Pada kesempatan tersebut, Dedi juga menyoroti kekhasan sifat masyarakat Pangandaran yang dianggapnya serupa dengan masyarakat Bali, wilayah yang terkenal karena kekuatan seni dan budayanya.
Ia mengatakan, semangat kreatif dan nilai estetika yang terdapat dalam kehidupan masyarakat Bali layak menjadi contoh bagi Pangandaran dalam menonjolkan aspek seninya.
Dedi menganggap bahwa salah satu aspek yang belum terlihat jelas di Pangandaran adalah karakter seni yang terpadu dalam tata ruang dan desain bangunan umum.

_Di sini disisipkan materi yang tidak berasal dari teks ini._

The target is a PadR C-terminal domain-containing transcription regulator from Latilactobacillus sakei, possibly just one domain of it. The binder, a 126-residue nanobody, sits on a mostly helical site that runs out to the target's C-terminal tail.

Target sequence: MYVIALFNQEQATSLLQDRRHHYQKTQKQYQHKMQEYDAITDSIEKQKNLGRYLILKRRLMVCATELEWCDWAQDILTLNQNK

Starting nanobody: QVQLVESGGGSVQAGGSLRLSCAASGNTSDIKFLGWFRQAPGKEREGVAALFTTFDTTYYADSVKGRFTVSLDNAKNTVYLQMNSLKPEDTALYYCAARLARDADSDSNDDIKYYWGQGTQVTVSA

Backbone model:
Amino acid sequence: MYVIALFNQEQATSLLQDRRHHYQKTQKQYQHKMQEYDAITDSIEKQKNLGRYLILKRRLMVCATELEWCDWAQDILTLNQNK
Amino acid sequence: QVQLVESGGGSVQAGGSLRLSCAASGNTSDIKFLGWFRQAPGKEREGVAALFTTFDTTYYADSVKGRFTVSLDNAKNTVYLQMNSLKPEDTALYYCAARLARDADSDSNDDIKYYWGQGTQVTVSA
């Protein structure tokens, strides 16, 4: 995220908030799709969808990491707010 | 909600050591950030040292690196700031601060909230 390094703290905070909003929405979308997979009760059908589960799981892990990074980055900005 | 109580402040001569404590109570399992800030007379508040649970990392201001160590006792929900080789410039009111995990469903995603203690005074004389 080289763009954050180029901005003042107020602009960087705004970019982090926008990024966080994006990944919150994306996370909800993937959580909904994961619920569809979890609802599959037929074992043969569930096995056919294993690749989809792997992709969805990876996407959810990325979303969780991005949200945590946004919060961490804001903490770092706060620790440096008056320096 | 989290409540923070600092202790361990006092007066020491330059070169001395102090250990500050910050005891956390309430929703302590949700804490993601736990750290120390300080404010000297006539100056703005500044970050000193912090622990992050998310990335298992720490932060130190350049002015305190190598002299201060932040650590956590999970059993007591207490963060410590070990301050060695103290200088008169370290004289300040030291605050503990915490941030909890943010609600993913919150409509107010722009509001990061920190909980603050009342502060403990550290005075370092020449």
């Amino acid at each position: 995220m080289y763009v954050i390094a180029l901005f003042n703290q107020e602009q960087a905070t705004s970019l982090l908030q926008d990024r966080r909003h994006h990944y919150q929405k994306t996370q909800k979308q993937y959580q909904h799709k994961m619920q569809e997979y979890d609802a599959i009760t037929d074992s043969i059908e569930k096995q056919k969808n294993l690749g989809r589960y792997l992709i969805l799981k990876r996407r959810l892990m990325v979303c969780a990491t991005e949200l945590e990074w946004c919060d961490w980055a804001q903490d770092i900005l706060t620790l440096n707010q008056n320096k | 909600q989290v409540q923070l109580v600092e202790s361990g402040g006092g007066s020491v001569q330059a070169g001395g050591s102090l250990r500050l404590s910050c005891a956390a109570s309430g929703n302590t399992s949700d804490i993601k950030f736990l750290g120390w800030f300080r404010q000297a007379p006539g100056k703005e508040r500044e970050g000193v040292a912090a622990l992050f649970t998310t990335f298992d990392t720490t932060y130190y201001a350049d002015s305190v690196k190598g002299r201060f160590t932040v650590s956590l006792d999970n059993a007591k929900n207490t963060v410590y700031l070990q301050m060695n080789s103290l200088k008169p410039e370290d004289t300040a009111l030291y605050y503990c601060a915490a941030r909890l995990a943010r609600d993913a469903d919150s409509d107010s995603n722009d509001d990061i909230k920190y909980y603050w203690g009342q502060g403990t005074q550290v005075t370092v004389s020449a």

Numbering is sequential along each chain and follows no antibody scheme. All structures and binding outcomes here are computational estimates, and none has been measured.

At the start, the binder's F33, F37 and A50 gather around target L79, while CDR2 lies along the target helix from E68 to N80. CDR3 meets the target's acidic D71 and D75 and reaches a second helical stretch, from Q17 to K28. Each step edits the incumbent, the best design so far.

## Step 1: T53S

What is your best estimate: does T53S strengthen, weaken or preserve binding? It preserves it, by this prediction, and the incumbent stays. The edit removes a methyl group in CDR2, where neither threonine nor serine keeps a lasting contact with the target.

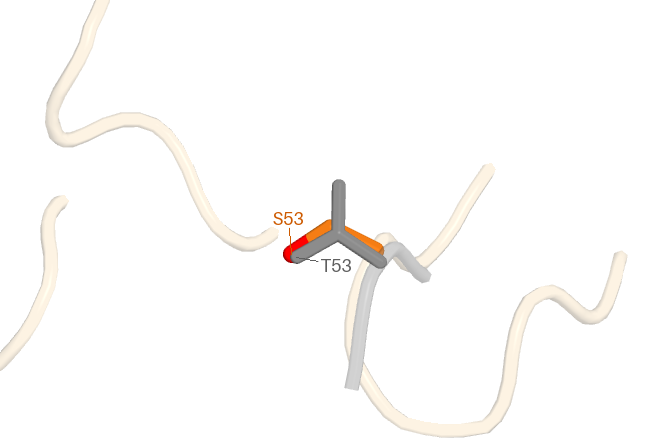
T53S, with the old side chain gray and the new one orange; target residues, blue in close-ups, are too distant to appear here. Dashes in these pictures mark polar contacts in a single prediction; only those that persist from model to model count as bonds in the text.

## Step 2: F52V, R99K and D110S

Ia memberikan contoh bagaimana di Bali, nilai seni bukan hanya sekadar ekspresi, tetapi menjadi semangat yang menghidupkan setiap unsur ruang umum.

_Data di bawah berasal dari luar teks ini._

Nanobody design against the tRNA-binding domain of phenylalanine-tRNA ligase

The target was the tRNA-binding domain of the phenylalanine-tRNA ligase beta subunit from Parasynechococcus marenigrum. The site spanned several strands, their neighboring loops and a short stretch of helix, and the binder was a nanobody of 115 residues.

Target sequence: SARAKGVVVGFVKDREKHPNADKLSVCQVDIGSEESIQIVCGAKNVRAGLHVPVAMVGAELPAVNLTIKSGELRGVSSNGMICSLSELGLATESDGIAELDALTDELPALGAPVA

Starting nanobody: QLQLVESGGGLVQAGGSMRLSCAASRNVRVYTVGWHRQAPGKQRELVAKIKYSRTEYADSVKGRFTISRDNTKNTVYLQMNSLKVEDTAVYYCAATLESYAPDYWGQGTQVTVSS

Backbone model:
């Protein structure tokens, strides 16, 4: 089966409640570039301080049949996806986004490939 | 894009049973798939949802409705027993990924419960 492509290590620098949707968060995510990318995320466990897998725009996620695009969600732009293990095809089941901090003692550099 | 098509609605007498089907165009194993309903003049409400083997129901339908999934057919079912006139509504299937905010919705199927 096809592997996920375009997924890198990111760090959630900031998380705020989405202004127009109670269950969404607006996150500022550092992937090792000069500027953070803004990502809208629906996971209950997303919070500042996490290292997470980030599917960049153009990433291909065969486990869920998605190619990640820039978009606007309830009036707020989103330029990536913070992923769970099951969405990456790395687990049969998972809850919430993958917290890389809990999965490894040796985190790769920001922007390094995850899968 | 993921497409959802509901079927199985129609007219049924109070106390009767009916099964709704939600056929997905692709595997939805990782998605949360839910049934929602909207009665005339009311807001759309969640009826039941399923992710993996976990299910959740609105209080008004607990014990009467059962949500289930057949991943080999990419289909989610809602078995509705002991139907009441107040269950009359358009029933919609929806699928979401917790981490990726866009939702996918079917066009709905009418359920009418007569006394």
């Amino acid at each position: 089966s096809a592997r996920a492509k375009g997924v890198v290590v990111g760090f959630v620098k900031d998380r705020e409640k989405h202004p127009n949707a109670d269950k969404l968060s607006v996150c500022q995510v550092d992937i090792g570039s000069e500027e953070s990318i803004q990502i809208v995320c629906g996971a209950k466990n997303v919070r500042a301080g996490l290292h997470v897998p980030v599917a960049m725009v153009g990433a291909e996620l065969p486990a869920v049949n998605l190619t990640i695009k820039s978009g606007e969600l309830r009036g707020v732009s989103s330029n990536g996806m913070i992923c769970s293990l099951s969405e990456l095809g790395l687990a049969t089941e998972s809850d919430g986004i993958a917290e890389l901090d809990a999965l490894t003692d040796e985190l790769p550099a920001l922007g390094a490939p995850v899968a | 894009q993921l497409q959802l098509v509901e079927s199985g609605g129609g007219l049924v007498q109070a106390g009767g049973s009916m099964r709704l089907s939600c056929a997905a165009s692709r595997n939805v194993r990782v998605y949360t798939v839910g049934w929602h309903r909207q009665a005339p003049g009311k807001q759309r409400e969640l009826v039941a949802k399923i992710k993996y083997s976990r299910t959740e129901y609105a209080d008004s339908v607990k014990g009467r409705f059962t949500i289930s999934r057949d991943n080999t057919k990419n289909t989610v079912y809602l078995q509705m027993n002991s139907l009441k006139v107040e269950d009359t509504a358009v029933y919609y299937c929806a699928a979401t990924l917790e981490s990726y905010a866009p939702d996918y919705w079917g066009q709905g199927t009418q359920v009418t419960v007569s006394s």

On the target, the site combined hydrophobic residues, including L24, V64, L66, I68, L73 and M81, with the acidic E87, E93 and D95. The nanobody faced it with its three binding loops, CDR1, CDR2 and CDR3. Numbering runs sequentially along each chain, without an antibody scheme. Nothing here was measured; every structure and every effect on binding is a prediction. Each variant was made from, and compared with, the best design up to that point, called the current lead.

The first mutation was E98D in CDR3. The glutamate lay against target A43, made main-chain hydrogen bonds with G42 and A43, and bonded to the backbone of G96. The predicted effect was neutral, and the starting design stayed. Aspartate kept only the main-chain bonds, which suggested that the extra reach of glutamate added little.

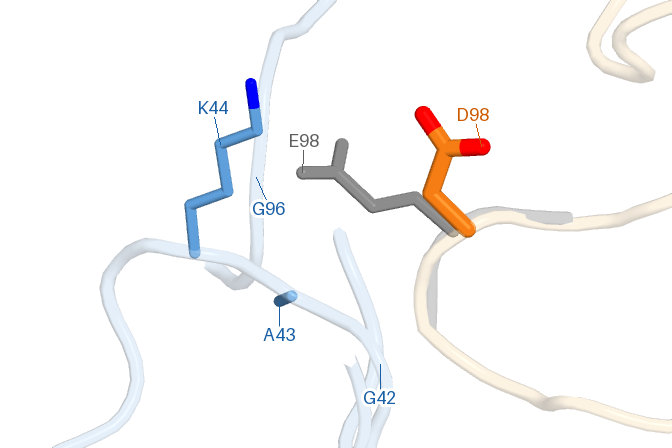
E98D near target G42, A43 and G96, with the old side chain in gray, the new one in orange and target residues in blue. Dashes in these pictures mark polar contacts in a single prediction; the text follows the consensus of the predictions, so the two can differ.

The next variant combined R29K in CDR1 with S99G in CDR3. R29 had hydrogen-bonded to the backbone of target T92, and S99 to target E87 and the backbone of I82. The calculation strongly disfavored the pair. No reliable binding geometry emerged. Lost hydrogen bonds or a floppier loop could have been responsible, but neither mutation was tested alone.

“Dari gerbang, jalan, trotoar, hotel hingga tepi pantai, semuanya menghadirkan nuansa seni, bahkan identitas mereknya juga memiliki ciri khas seni,” katanya.

Untuk mencapai hal yang sama, Pemerintah Provinsi Jawa Barat akan menyusun konsep tata bangunan khusus yang sesuai dengan identitas lokal Pangandaran.
KDM berharap tata ruang di kawasan tersebut memiliki gaya yang sama tetapi tetap memperlihatkan nilai seni dan kearifan lokal.
“Tujuannya agar Pangandaran memiliki ciri khas sehingga bangunannya seragam, trotoarnya seragam, saluran airnya teratur, hingga memiliki identitas merek yang unik,” katanya.
Dengan tindakan ini, Dedi berharap Pangandaran tidak hanya berkembang sebagai tujuan wisata alam, tetapi juga menjadi tempat yang memperlihatkan keindahan seni dan ciri budaya masyarakatnya secara menyeluruh dan berkelanjutan.